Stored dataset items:
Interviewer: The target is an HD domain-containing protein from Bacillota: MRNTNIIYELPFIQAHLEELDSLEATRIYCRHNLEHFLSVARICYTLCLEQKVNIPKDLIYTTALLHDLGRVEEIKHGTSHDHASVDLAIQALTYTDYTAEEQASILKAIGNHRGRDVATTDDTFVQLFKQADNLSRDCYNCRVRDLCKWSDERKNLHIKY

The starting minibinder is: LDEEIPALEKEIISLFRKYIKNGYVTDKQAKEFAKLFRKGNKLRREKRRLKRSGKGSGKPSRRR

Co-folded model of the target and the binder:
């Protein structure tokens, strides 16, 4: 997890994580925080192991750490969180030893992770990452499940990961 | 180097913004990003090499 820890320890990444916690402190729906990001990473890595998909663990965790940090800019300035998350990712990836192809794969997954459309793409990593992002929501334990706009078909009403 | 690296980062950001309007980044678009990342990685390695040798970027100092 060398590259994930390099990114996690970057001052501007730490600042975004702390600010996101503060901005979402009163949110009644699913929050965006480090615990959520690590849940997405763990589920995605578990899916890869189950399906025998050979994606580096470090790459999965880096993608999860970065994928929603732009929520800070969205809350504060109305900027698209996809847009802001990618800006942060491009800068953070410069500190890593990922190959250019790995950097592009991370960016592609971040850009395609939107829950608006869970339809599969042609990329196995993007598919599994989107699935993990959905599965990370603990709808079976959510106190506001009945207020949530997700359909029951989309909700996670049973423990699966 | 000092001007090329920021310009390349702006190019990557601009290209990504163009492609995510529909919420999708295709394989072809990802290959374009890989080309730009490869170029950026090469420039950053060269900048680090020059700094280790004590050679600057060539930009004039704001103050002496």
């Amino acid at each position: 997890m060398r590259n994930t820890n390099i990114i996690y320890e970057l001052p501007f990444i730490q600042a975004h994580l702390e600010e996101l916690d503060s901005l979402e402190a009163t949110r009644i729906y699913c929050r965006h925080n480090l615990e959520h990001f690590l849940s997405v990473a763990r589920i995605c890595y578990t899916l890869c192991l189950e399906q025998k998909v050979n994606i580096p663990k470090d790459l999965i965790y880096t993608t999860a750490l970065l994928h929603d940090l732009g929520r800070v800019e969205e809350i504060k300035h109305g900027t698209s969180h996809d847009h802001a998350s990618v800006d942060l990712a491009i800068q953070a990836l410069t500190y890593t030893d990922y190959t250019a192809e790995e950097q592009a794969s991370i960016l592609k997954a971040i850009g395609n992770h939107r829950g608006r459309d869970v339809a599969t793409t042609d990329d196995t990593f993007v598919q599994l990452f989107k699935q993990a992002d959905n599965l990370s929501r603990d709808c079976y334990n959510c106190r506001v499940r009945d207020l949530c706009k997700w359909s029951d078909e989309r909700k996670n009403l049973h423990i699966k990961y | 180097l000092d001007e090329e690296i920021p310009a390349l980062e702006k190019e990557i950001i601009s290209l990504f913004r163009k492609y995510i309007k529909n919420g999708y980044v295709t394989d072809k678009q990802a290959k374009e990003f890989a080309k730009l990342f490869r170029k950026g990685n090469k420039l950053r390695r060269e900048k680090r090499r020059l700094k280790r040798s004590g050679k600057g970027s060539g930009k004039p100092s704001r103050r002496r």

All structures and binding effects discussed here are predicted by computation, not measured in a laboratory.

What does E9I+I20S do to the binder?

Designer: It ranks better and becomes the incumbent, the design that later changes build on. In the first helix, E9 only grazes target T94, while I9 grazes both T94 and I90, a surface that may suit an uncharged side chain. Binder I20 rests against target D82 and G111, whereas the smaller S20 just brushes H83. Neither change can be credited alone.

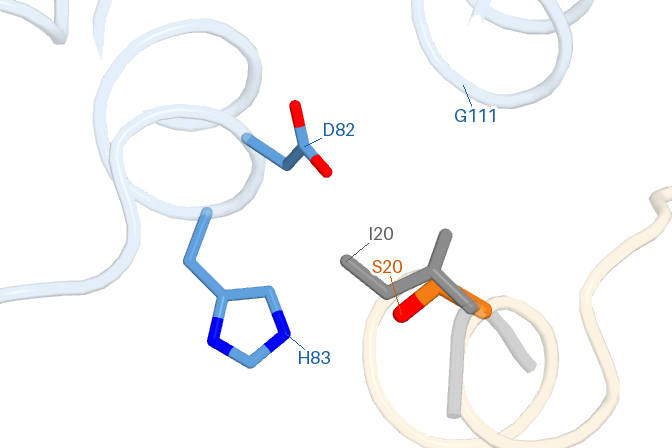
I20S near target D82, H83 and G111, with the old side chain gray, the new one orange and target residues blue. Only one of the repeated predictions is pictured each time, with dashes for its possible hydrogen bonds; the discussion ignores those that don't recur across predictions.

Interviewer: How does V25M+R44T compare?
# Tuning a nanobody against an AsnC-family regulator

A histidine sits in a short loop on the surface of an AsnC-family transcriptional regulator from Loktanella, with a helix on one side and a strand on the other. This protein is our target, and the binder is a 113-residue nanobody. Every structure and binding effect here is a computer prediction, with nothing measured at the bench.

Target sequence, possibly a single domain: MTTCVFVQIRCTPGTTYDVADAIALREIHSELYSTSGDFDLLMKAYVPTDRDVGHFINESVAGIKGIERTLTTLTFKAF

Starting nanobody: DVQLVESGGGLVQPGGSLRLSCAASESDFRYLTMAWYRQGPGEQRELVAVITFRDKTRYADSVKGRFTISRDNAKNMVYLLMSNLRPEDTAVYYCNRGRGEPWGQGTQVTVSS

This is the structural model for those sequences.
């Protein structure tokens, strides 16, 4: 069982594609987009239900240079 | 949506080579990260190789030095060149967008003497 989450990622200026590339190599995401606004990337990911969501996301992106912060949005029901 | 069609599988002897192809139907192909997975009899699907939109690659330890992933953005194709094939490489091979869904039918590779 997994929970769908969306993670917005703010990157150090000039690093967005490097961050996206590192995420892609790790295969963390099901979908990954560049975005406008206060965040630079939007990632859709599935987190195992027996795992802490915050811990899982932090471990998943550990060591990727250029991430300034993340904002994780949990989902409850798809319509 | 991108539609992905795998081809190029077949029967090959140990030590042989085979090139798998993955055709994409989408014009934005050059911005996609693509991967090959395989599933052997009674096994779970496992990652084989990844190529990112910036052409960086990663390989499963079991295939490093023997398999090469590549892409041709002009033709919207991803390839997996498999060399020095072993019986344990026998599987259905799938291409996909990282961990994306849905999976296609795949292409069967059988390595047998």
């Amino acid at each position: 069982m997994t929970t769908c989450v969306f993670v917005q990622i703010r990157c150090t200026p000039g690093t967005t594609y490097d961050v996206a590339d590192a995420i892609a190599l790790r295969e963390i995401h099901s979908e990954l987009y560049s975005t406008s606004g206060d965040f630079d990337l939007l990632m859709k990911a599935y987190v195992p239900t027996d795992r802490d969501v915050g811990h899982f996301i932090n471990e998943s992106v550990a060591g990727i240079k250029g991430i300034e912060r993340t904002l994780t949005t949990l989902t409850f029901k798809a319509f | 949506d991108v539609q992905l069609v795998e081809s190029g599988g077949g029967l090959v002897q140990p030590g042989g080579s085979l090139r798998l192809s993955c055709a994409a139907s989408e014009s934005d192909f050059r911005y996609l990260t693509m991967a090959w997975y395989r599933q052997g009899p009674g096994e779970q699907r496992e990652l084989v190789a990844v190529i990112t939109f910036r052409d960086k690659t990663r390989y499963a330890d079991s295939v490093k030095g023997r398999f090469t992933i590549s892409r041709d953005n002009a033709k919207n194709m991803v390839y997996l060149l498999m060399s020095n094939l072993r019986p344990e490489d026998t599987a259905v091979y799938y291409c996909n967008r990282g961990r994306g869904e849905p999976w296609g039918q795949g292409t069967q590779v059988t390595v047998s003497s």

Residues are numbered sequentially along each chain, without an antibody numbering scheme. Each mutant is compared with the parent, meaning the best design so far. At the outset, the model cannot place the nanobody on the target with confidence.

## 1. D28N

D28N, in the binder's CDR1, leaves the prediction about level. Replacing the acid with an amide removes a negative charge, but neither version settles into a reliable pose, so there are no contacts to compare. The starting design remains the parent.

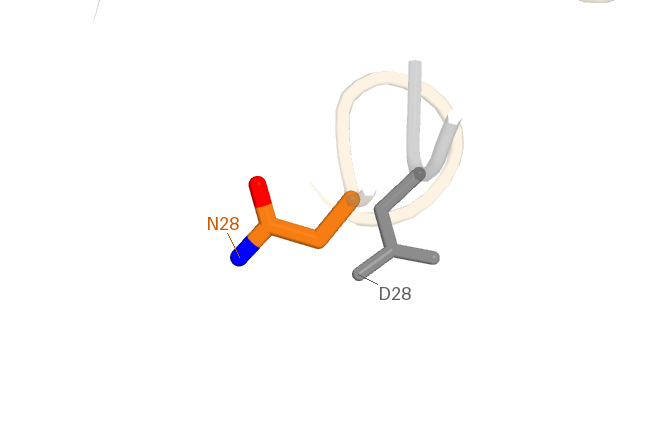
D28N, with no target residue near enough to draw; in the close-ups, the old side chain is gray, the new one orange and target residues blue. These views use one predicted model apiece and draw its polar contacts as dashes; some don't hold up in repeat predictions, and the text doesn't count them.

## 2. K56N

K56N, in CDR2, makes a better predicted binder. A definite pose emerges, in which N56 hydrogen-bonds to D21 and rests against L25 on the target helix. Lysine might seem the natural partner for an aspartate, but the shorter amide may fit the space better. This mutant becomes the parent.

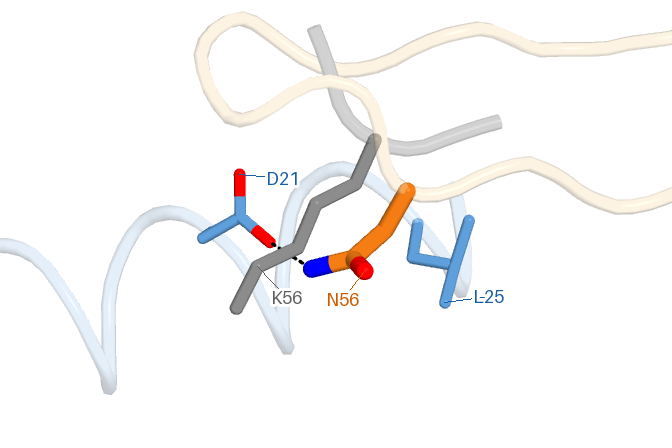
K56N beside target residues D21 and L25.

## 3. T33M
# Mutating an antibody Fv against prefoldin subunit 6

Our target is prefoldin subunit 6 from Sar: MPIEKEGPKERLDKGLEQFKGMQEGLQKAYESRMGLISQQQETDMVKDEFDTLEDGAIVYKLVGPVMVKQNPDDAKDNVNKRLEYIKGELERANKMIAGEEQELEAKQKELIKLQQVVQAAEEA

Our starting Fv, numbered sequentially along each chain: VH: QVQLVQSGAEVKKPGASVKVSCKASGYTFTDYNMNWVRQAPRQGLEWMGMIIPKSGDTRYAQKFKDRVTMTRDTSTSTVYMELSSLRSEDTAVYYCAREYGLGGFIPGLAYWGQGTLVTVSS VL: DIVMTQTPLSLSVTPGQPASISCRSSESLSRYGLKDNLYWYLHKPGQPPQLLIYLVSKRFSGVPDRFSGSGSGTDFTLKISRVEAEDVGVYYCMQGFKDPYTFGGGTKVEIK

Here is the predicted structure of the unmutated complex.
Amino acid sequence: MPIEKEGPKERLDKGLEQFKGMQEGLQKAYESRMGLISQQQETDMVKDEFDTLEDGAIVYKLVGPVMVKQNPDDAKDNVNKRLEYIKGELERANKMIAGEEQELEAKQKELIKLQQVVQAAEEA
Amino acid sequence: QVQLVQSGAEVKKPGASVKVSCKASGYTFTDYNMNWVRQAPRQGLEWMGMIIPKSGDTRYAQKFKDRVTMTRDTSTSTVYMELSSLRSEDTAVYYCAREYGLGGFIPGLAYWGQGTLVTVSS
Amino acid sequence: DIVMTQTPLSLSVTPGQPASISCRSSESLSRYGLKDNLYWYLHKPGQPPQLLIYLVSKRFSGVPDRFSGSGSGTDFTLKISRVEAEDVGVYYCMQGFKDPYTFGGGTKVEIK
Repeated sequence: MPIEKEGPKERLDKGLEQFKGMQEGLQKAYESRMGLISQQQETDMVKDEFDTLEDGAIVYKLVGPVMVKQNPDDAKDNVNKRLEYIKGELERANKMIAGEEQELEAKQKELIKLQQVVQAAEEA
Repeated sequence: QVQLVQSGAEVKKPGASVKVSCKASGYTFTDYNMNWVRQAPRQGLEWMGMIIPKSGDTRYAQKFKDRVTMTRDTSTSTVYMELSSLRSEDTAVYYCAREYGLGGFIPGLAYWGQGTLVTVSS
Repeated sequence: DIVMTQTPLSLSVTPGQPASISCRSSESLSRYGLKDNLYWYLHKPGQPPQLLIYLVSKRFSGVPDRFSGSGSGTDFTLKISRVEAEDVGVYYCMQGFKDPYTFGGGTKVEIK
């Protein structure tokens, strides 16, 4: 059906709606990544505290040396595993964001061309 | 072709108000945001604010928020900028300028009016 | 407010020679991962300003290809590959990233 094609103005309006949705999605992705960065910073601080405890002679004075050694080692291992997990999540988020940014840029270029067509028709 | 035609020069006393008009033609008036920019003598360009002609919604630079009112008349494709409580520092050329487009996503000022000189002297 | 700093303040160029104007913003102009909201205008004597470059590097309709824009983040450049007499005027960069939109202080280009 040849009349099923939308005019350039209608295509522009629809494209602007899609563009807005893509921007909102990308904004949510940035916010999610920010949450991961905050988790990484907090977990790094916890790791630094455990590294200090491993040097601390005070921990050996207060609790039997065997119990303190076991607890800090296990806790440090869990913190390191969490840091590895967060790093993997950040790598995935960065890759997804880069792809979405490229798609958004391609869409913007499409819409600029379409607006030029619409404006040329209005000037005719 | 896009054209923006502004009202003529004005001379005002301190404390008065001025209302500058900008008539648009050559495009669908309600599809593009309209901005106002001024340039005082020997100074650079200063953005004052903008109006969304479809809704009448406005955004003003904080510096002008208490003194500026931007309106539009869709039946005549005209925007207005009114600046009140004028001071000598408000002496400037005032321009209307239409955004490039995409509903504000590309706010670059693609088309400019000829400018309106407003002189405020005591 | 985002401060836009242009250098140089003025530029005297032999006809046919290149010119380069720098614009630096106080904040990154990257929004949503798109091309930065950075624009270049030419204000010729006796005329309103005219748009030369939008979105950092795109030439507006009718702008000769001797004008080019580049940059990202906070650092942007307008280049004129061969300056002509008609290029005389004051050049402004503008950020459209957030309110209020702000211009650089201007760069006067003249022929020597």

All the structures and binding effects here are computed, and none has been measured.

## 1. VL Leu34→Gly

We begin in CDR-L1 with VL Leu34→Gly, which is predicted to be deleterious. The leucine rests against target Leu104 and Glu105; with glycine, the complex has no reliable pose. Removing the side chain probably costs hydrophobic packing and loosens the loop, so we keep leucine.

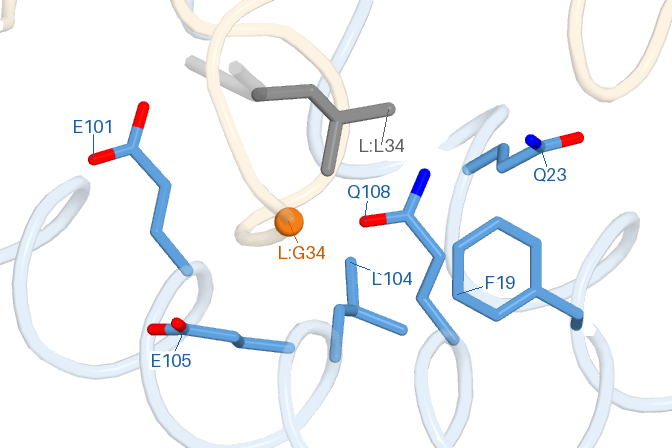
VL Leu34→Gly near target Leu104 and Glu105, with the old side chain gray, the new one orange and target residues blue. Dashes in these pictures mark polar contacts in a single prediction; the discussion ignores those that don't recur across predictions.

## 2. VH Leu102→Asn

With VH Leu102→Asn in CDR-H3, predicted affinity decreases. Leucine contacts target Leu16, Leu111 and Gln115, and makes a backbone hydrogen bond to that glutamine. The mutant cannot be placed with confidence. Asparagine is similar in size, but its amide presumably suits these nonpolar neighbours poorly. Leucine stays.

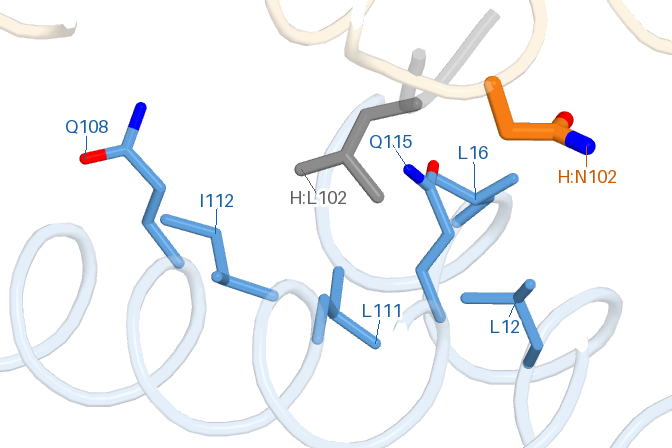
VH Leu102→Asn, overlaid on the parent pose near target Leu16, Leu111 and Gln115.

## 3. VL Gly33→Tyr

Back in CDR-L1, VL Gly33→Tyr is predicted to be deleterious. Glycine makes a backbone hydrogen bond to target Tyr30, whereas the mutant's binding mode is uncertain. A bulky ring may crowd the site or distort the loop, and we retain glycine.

### Aim of the exercise:
Only lines that contain the string "near" count; pick each one out of the records and copy it.

### Written answer:
I20S near target D82, H83 and G111, with the old side chain gray, the new one orange and target residues blue. Only one of the repeated predictions is pictured each time, with dashes for its possible hydrogen bonds; the discussion ignores those that don't recur across predictions.
D28N, with no target residue near enough to draw; in the close-ups, the old side chain is gray, the new one orange and target residues blue. These views use one predicted model apiece and draw its polar contacts as dashes; some don't hold up in repeat predictions, and the text doesn't count them.
VL Leu34→Gly near target Leu104 and Glu105, with the old side chain gray, the new one orange and target residues blue. Dashes in these pictures mark polar contacts in a single prediction; the discussion ignores those that don't recur across predictions.
VH Leu102→Asn, overlaid on the parent pose near target Leu16, Leu111 and Gln115.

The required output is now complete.